Experimental Tail-Call Optimization with Tailcall()
Recursion is elegant for problems like tree traversal, factorial calculation, and algorithms that naturally divide into smaller subproblems. The catch is that each recursive call adds a new frame to the call stack, and deep recursion can cause stack overflow errors.
R 4.4 introduces an experimental feature that addresses this: Tailcall(). This function tells R it can reuse the current stack frame instead of creating a new one when the recursive call is in tail position—meaning it is the very last thing the function does.
# Before R 4.4, this could overflow with large n
factorial <- function(n) {
if (n <= 1) return(1)
n * factorial(n - 1)
}
# With R 4.4 tail-call optimization
factorial_tail <- function(n, acc = 1) {
if (n <= 1) return(acc)
Tailcall(factorial_tail, n - 1, n * acc)
}
The acc parameter accumulates the result as we go, making the recursive call the final operation. With Tailcall(), R can optimize this to reuse the stack frame instead of growing the stack infinitely. This is particularly useful for algorithms that would otherwise require thousands of recursive calls.
This is marked experimental, so the behavior may change. It is also not a drop-in replacement for all recursive code—you need to structure functions with tail position in mind. Not every recursive function can be easily converted to use tail calls.
Changes to NULL Handling
R 4.4 changes how certain operations handle NULL values, and some existing code may behave differently.
The c() function now preserves NULL differently in certain contexts:
# Previously NULL was dropped silently
# Now behavior is more consistent
x <- list(NULL, 1, NULL)
c_vec <- c(NULL = "a", 1) # Named NULL elements are now preserved in some cases
The is.null() check remains the primary way to test for NULL, but be aware that subsetting operations that previously returned NULL for missing elements may now return something different.
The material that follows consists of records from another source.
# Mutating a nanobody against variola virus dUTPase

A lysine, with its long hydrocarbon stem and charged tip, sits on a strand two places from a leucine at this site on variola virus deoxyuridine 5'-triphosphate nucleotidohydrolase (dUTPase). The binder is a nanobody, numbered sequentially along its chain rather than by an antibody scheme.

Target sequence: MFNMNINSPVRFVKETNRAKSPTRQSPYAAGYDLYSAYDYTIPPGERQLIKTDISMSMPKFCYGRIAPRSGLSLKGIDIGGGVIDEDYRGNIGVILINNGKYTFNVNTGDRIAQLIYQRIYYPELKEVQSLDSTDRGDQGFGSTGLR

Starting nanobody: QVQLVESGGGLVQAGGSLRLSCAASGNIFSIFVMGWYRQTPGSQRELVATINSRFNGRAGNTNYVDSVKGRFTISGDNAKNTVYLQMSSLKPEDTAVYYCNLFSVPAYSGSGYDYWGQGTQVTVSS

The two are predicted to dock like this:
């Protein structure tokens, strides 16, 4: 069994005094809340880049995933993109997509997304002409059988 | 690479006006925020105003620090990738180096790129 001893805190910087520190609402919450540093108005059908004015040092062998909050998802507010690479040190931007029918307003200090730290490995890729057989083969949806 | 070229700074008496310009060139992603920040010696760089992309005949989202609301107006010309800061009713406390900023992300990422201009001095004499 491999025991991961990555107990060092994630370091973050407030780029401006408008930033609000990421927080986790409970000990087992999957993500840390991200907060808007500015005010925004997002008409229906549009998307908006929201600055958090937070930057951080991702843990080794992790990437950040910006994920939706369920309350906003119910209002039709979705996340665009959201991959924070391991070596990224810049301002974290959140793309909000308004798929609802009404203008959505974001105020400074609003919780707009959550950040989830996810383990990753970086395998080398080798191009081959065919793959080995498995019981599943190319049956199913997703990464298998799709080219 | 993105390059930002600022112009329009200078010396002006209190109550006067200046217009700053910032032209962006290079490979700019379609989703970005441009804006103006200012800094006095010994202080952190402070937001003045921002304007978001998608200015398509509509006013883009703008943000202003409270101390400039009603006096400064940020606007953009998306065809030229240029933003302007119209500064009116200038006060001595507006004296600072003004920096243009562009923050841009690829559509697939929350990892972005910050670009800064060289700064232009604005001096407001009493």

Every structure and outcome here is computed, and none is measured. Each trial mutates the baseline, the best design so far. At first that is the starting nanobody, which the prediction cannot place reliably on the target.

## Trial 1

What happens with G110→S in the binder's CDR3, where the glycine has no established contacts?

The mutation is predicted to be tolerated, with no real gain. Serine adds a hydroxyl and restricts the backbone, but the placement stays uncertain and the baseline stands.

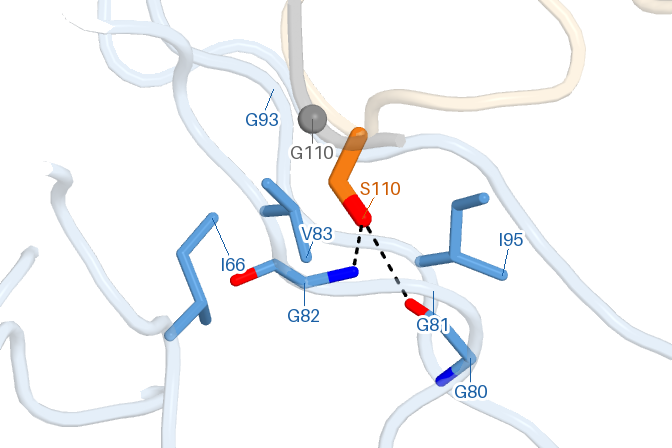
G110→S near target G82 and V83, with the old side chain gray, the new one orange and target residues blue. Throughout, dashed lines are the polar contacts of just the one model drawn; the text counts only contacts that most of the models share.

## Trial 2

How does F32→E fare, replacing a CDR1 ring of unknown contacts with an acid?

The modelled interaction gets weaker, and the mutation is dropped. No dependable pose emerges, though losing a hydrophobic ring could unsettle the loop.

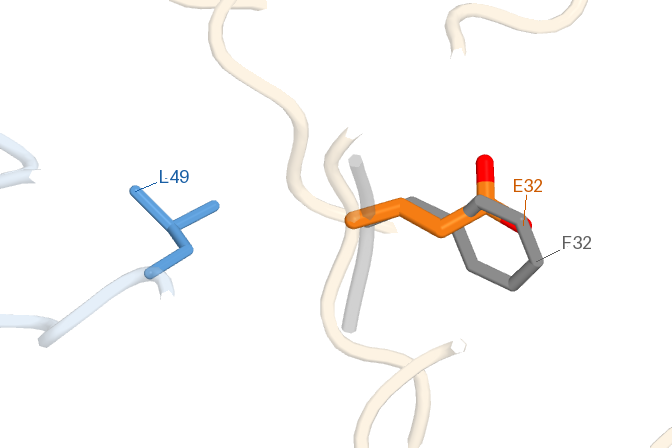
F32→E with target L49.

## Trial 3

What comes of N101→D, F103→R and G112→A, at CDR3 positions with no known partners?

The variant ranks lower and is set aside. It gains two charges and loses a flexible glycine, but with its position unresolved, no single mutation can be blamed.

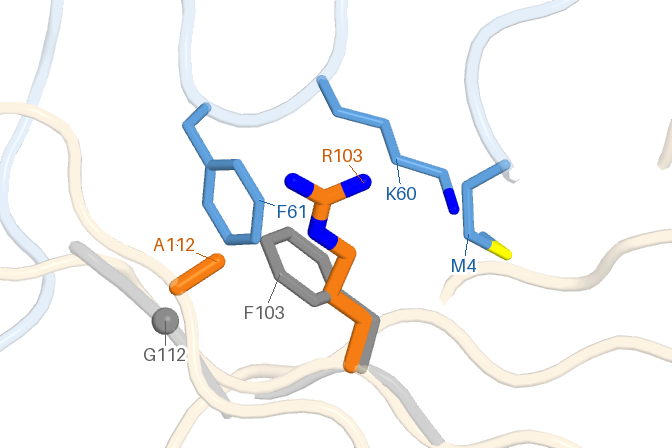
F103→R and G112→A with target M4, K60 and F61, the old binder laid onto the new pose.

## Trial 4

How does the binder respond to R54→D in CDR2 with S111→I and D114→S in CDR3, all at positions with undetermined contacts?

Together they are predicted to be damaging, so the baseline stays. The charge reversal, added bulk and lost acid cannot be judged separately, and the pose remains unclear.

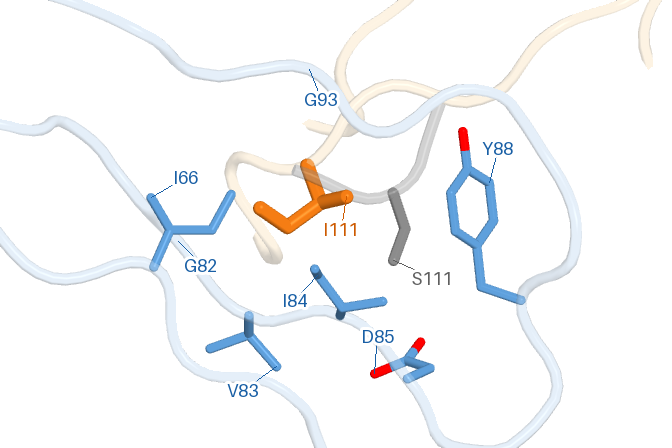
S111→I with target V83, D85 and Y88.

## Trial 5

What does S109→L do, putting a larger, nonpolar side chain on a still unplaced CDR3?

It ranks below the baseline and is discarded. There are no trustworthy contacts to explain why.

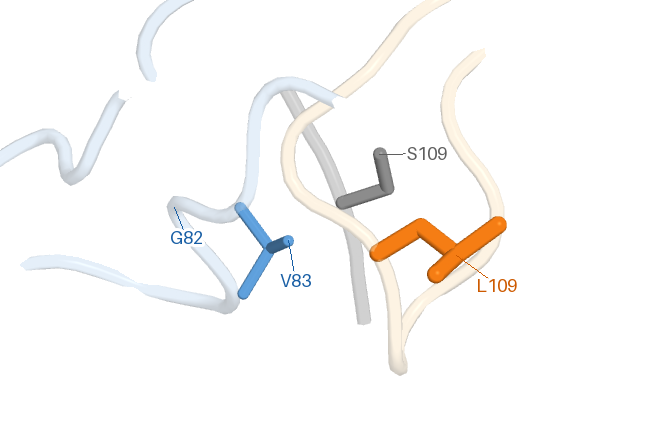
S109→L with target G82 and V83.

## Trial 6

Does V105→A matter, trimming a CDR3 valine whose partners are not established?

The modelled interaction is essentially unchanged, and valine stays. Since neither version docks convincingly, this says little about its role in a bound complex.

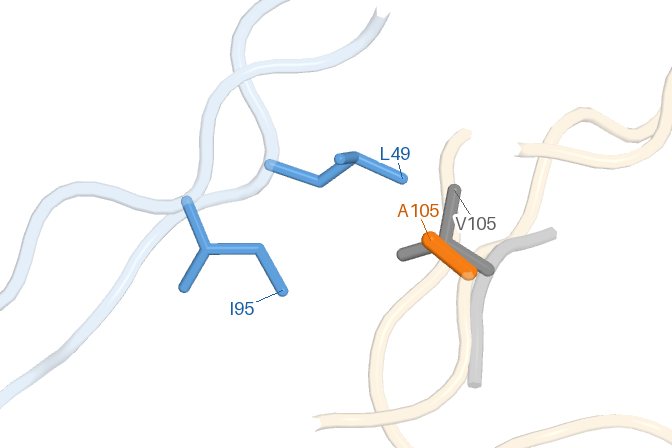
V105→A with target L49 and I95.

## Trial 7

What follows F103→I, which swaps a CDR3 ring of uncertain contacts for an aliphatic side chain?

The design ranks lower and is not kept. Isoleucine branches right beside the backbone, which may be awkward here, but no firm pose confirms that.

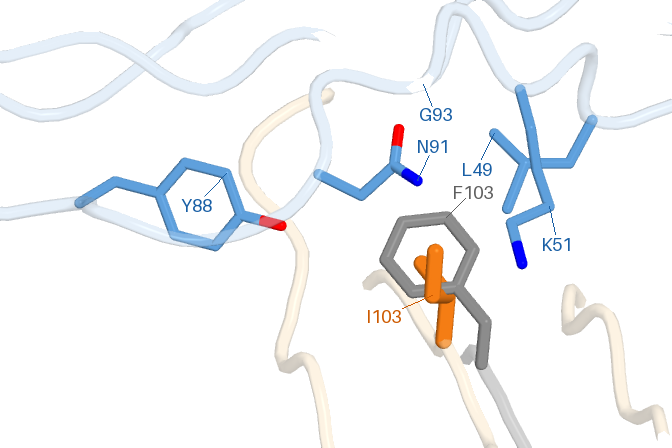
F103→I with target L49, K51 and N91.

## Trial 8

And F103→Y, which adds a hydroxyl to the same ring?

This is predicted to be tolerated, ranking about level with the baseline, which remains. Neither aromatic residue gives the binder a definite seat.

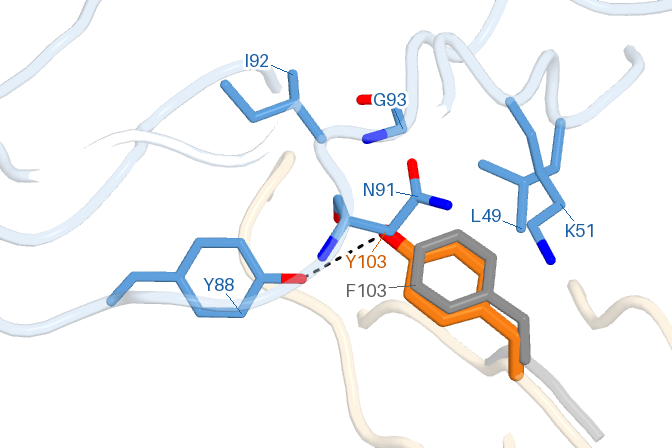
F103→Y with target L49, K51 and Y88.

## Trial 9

If you have code that relies on specific NULL-coercion behavior, test it with R 4.4 before deploying. The changes are subtle but may catch code that made assumptions about how NULL propagates through various operations.
Complex Value Improvements
Working with complex numbers in R gets some welcome improvements:
# Complex arithmetic is now more consistent
z <- 1+2i
Conj(z) # Conjugate works as expected
Mod(z) # Modulus
Arg(z) # Argument in radians
# New behavior with NA in complex operations
z_na <- NA_complex_
z_na + 1 # Now properly propagates NA_complex_ instead of coercean incorrectly
The main improvement is that operations involving complex numbers and NA values now behave more predictably and consistently with other numeric types. This fixes edge cases that previously could produce surprising results.
What You Should Do
If you are upgrading to R 4.4:
-
Test recursive code — If you have functions using recursion, verify they still work. The tail-call optimization is optional but may affect stack behavior in unexpected ways for deeply nested calls.
-
Audit NULL handling — Code that relies on specific NULL-coercion quirks may need updates. Pay attention to code that builds vectors dynamically using
c()with potentially NULL values. -
Check complex number operations — Test any code that mixes complex numbers with NA values. The changes are improvements but may alter the output of existing calculations.
-
Update package dependencies — Make sure your critical packages support R 4.4 before upgrading production environments. Most major packages work, but some older packages may have compatibility issues.
The experimental tail-call feature is the most exciting addition. While it is not enabled by default for all recursive functions, having it available in base R opens up new possibilities for elegant solutions to problems that previously required workarounds or external packages.